In 2022, the Supreme Court was asked the question: May a criminal defendant “open the door” to evidence that it is otherwise inadmissible because of their Sixth Amendment right to confront adversarial witnesses? It is not unheard of that, at trial, a defendant’s attorney makes arguments that prosecutors and judges think will mislead the jury. Many times, these arguments reference evidence that—by evidentiary rule, pretrial ruling, or otherwise—is inadmissible. Trial courts have long been afforded the discretion to measure how much evidence can come through the door a defendant opens by raising these arguments to cure any false impression that may be left in the mind of the fact finder. When that door is open to evidence barred by the defendant’s confrontation rights, misleading arguments are met with testimonial hearsay, which, by definition, cannot have its reliability measured by the right of cross-examination.
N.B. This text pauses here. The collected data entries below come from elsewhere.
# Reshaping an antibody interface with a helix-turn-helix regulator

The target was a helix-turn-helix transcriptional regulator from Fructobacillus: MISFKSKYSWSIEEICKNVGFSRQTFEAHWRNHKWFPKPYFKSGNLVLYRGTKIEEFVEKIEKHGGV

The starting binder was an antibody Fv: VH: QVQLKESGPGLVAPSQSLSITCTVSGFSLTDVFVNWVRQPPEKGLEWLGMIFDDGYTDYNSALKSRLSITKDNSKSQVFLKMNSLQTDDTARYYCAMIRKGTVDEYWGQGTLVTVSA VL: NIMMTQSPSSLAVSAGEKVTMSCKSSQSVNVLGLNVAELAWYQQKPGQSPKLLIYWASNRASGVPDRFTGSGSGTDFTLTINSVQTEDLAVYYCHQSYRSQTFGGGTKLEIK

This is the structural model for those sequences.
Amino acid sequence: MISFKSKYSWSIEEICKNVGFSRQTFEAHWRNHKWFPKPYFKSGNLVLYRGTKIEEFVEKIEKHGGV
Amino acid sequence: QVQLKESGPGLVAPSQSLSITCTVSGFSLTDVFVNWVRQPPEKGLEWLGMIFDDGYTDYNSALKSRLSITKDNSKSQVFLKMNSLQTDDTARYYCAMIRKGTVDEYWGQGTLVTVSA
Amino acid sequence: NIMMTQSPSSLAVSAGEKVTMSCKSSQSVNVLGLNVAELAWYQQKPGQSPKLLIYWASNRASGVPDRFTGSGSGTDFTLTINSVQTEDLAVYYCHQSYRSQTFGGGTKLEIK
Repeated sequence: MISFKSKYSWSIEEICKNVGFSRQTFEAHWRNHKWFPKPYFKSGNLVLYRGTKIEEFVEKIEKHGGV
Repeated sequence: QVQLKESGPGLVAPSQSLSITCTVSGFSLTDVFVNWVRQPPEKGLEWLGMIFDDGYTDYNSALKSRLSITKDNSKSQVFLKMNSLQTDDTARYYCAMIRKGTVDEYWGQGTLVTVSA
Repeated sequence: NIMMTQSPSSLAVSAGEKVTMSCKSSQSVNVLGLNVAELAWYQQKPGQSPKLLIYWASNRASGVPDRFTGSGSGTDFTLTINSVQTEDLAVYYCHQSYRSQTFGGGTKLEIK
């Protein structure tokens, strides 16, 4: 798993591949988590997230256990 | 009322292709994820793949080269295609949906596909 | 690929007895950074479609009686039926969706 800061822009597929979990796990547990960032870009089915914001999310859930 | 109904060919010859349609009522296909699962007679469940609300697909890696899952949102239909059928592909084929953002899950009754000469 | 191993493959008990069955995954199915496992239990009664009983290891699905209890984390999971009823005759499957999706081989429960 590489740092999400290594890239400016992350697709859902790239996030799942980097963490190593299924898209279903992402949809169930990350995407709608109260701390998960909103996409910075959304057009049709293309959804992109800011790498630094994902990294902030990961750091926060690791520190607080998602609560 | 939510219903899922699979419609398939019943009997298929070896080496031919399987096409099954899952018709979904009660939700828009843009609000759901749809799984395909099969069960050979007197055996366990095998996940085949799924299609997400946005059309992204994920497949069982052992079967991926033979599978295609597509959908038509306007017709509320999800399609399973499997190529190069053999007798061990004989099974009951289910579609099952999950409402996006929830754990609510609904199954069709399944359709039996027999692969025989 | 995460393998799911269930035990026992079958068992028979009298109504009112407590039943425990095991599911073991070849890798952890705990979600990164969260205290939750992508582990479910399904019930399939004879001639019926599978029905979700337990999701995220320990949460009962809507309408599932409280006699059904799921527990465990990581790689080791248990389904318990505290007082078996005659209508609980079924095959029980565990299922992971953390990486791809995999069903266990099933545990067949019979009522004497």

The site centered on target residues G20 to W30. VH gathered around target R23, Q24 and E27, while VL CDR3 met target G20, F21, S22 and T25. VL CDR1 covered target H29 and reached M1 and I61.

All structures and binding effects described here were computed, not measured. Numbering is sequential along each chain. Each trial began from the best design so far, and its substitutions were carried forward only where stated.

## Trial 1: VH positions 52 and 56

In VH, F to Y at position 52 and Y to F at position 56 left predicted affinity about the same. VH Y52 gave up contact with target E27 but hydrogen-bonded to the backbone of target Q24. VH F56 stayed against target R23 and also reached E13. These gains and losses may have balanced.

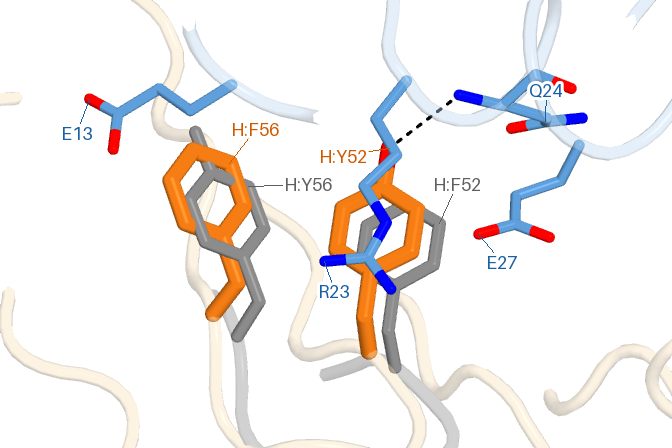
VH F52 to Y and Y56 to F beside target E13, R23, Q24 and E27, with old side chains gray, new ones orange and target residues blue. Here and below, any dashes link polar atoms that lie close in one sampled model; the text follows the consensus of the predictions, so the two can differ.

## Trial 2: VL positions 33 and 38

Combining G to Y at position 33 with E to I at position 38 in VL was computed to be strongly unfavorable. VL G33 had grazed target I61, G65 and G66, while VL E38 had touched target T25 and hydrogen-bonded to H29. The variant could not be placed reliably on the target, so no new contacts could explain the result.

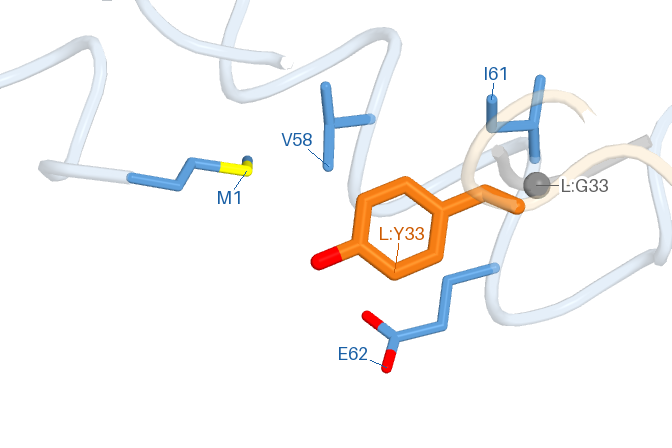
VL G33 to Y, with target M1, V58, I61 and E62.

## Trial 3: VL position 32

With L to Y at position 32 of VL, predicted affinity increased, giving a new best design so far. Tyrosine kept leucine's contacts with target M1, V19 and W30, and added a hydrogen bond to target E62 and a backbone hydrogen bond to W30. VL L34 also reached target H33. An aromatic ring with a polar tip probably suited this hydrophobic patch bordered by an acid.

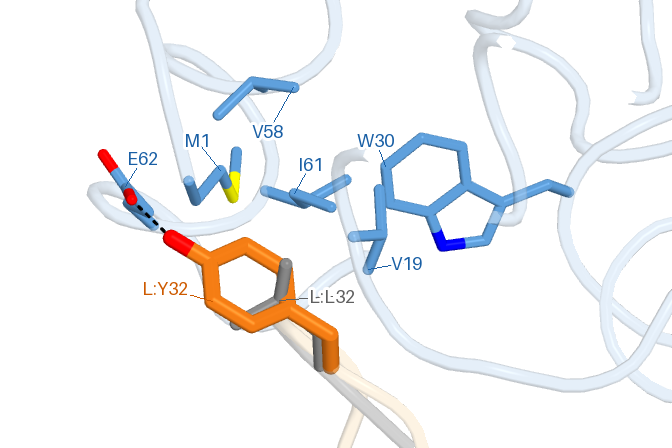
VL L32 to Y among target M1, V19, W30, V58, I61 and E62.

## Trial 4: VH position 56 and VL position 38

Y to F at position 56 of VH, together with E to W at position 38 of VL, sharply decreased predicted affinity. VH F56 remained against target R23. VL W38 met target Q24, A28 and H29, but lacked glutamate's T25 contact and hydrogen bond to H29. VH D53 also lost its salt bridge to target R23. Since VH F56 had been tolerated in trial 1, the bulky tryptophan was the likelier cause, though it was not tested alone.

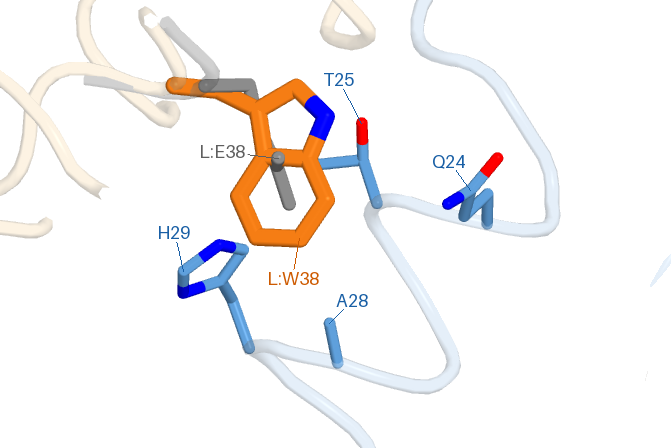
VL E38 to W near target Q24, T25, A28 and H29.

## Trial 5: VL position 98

Although the Court, in an eight-to-one opinion, answered that question in the negative, it overturned a two-decade-old majority rule that said otherwise. Consequently, a number of individuals were incarcerated and had their criminal convictions based on a rule that the Supreme Court later deemed unconstitutional. Thus a new question arises: Will all of those persons reap the benefit of the new rule? This Article explores the rule in Hemphill v. New York and whether it qualifies as a rule for retroactivity. This Article argues that under a well-established framework, courts should consider whether it is not only a new rule but a watershed rule of criminal procedure that is essential to the fundamental fairness of a criminal trial for three reasons. First, the confrontation right is a bedrock rule akin to the right to counsel. Second, a person’s right to cross-examination is critical to the truth-seeking function of trials. Third, convictions based on uncontroverted testimonial hearsay diminish their accuracy.